*Excerpted records*:
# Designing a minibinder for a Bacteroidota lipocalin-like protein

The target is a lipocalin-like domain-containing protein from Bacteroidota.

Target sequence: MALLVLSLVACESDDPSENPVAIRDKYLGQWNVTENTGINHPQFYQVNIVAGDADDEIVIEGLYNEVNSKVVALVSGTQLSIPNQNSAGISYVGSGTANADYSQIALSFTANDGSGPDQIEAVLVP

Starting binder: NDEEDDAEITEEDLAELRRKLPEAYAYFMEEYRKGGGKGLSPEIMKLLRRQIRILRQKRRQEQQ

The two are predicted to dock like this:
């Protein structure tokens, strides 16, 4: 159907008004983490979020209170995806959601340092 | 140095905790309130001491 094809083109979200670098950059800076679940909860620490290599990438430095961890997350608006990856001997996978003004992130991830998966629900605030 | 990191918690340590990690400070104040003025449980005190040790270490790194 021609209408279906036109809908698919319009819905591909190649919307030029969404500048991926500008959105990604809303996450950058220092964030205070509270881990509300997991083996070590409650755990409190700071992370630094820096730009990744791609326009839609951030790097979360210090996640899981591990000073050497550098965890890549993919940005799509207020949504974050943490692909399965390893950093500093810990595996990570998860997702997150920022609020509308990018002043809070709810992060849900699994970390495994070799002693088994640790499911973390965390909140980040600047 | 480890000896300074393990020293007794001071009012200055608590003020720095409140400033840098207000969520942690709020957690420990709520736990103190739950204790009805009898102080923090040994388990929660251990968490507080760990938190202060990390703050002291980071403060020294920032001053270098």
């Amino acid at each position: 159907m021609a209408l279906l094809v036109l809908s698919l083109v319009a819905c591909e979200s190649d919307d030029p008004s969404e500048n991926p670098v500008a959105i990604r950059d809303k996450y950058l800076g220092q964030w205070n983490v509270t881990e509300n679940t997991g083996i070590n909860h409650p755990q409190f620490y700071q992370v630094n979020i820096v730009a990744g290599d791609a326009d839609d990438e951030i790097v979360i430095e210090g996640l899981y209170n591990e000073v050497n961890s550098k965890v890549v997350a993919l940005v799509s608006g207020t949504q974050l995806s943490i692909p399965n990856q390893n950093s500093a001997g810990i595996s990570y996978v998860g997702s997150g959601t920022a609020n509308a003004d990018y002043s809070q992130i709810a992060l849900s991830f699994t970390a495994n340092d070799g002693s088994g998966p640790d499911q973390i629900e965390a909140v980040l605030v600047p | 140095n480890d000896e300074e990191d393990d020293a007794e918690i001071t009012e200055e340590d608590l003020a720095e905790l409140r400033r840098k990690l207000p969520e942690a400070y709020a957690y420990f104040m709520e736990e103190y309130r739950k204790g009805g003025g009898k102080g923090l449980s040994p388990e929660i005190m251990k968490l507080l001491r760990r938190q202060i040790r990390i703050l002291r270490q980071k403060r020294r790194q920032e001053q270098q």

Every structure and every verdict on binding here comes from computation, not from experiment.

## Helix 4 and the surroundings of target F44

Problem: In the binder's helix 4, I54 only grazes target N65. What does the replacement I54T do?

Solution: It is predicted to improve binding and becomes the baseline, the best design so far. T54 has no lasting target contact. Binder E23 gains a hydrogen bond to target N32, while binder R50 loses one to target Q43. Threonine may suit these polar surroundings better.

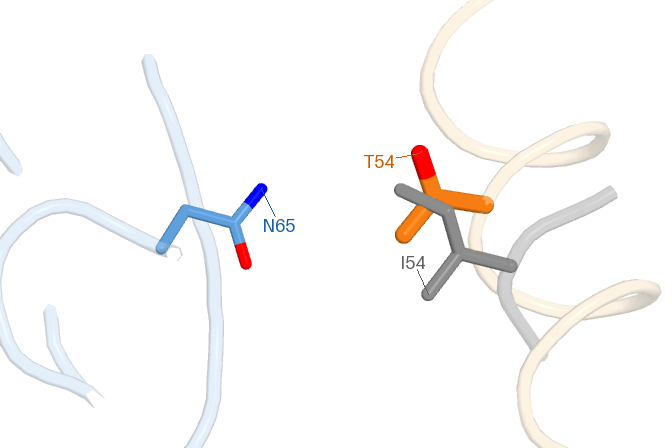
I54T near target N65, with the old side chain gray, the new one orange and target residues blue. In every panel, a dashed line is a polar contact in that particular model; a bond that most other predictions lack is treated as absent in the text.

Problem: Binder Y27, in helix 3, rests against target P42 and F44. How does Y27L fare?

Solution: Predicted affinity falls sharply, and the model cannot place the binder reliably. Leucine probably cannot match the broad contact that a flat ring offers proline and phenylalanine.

...

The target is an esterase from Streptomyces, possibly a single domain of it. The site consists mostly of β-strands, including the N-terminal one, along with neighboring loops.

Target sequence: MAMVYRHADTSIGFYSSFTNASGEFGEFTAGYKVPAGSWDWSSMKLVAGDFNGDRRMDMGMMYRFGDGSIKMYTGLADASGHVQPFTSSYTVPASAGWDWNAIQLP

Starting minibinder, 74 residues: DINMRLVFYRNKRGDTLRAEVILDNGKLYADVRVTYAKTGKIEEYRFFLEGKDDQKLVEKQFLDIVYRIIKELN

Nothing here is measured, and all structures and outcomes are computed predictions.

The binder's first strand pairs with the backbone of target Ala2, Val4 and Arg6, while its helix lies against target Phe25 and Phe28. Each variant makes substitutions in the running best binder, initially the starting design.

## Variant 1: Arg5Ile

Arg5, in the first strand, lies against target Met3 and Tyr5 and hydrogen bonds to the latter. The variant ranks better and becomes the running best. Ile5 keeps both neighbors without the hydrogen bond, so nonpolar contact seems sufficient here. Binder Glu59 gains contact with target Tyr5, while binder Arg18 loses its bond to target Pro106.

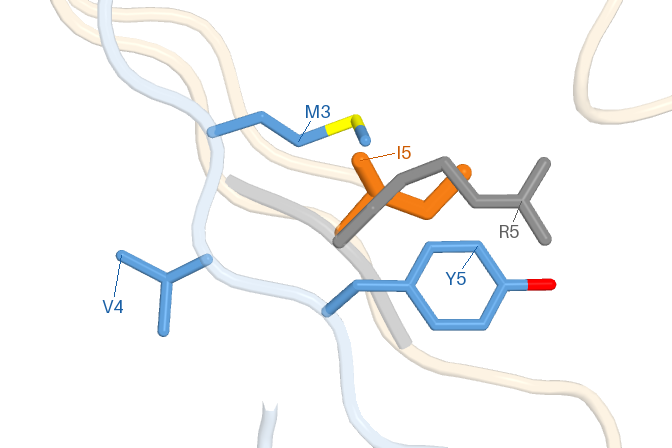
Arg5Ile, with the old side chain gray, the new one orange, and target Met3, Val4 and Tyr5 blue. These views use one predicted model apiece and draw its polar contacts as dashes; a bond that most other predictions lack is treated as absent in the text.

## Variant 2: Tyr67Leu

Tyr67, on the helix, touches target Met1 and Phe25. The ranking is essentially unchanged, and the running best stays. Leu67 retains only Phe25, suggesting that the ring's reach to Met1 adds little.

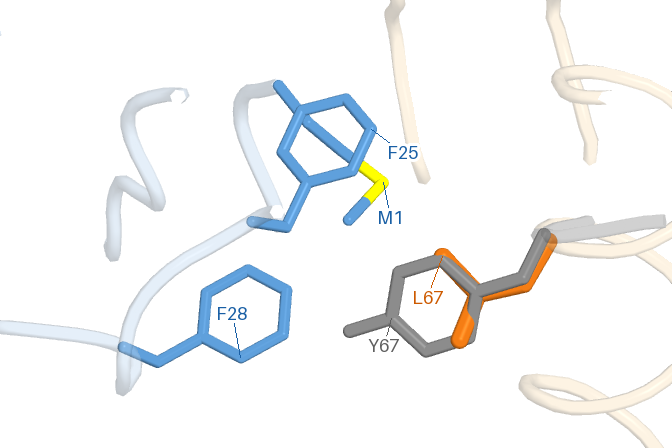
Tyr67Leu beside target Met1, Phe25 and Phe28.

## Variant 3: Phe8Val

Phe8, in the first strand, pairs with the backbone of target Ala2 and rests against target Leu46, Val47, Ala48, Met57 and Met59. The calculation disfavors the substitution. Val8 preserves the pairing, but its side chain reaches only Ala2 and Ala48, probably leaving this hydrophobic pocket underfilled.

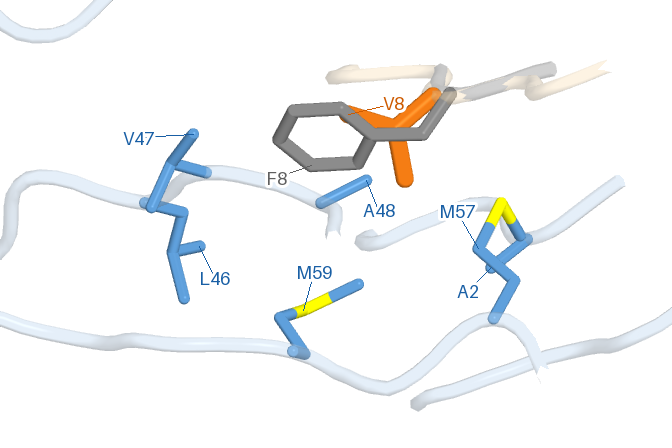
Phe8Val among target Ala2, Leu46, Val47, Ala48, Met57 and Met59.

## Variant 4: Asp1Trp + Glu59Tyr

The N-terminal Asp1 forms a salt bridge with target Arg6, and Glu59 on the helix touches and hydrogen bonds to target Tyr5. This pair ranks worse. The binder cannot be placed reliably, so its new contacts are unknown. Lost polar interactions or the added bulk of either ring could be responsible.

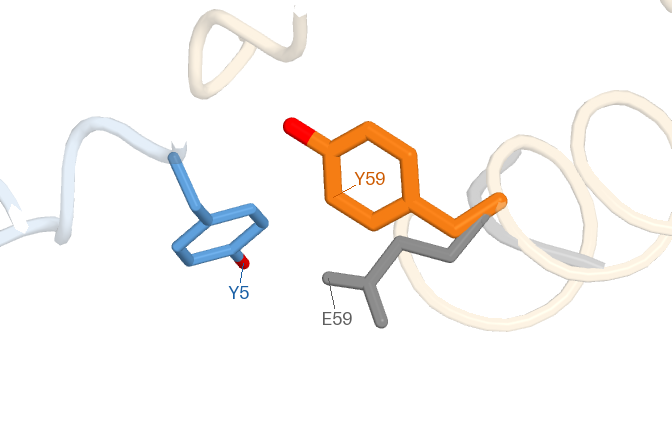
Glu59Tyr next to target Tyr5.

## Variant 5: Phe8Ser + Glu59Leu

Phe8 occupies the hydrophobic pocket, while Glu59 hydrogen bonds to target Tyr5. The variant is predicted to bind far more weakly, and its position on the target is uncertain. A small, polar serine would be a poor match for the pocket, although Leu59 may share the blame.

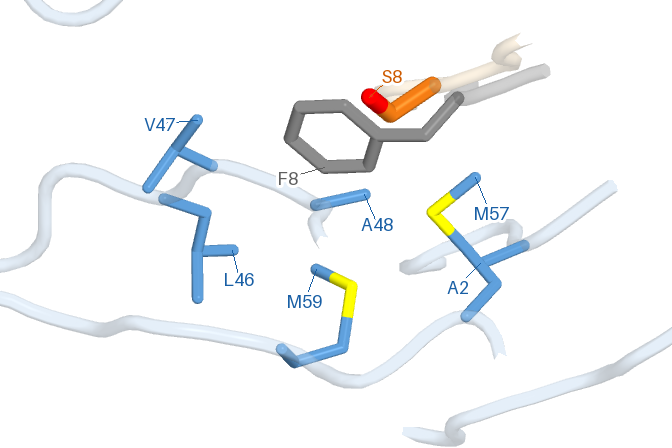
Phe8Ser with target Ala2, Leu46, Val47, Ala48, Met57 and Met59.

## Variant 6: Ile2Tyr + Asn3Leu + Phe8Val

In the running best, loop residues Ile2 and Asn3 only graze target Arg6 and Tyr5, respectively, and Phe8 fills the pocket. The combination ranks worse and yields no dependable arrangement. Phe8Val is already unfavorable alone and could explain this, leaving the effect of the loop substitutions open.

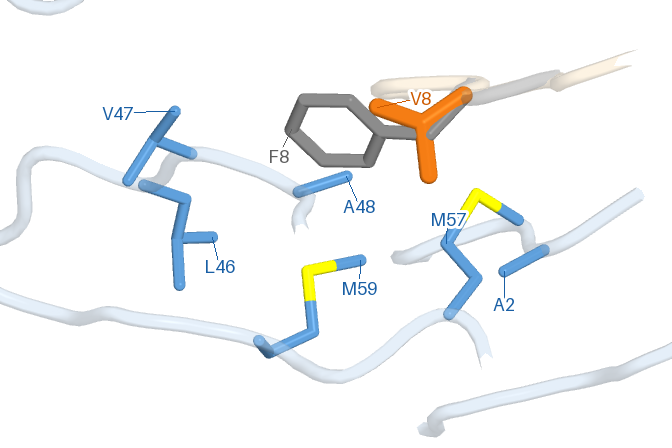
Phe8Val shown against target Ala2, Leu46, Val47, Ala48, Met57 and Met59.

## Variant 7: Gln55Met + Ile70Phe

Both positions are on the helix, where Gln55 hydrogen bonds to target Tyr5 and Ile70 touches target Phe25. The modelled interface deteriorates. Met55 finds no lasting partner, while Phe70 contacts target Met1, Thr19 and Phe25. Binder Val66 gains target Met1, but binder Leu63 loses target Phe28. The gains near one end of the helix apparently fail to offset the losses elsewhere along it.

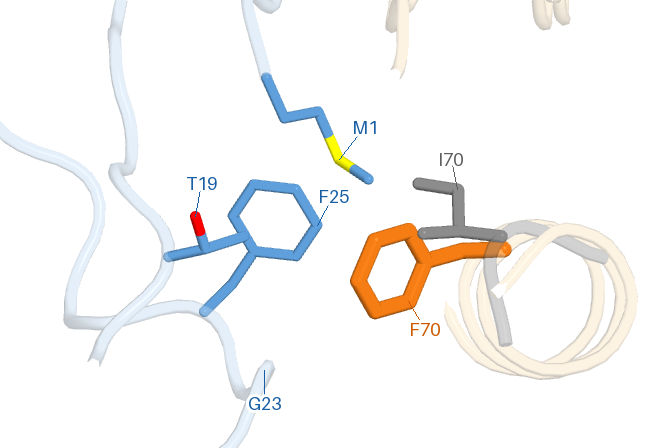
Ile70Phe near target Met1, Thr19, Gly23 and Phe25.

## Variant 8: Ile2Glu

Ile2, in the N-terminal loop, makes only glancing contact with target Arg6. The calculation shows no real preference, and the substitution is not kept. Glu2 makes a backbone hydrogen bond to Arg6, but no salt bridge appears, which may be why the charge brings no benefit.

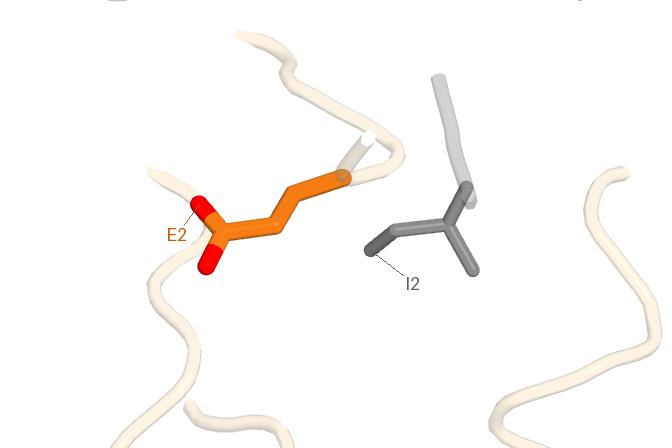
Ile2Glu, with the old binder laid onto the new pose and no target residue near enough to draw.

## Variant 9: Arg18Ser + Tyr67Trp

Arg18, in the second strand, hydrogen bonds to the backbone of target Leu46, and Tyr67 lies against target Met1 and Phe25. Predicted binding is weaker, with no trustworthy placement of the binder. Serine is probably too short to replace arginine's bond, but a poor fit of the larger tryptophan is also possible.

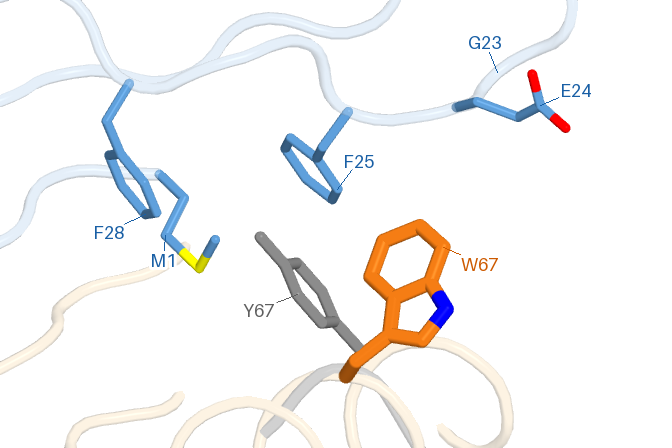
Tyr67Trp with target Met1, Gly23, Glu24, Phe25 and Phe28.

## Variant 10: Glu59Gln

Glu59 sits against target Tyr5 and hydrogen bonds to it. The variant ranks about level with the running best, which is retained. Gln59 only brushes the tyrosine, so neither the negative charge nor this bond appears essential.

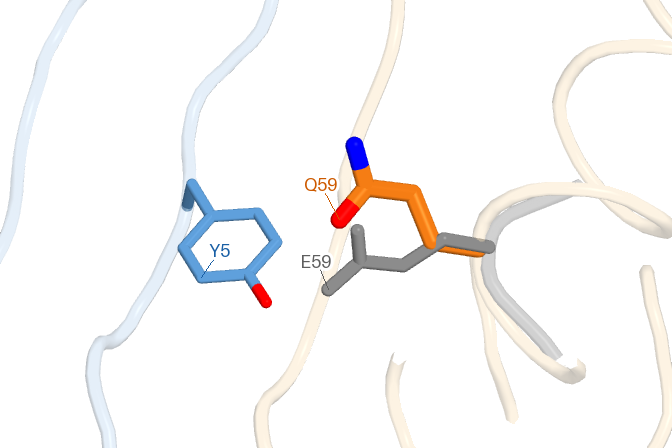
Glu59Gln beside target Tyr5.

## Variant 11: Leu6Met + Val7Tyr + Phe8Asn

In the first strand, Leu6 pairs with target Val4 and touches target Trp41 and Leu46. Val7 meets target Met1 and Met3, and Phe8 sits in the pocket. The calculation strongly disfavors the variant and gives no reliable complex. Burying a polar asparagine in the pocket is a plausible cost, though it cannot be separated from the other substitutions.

*What the task asks*: For this exercise, set down the lines in the entries above from the one with "In the running best, loop" through the one with "## Variant 8: Ile2Glu" exactly as written, without any pictures.

*Your solution*:
In the running best, loop residues Ile2 and Asn3 only graze target Arg6 and Tyr5, respectively, and Phe8 fills the pocket. The combination ranks worse and yields no dependable arrangement. Phe8Val is already unfavorable alone and could explain this, leaving the effect of the loop substitutions open.

Phe8Val shown against target Ala2, Leu46, Val47, Ala48, Met57 and Met59.

## Variant 7: Gln55Met + Ile70Phe

Both positions are on the helix, where Gln55 hydrogen bonds to target Tyr5 and Ile70 touches target Phe25. The modelled interface deteriorates. Met55 finds no lasting partner, while Phe70 contacts target Met1, Thr19 and Phe25. Binder Val66 gains target Met1, but binder Leu63 loses target Phe28. The gains near one end of the helix apparently fail to offset the losses elsewhere along it.

Ile70Phe near target Met1, Thr19, Gly23 and Phe25.

## Variant 8: Ile2Glu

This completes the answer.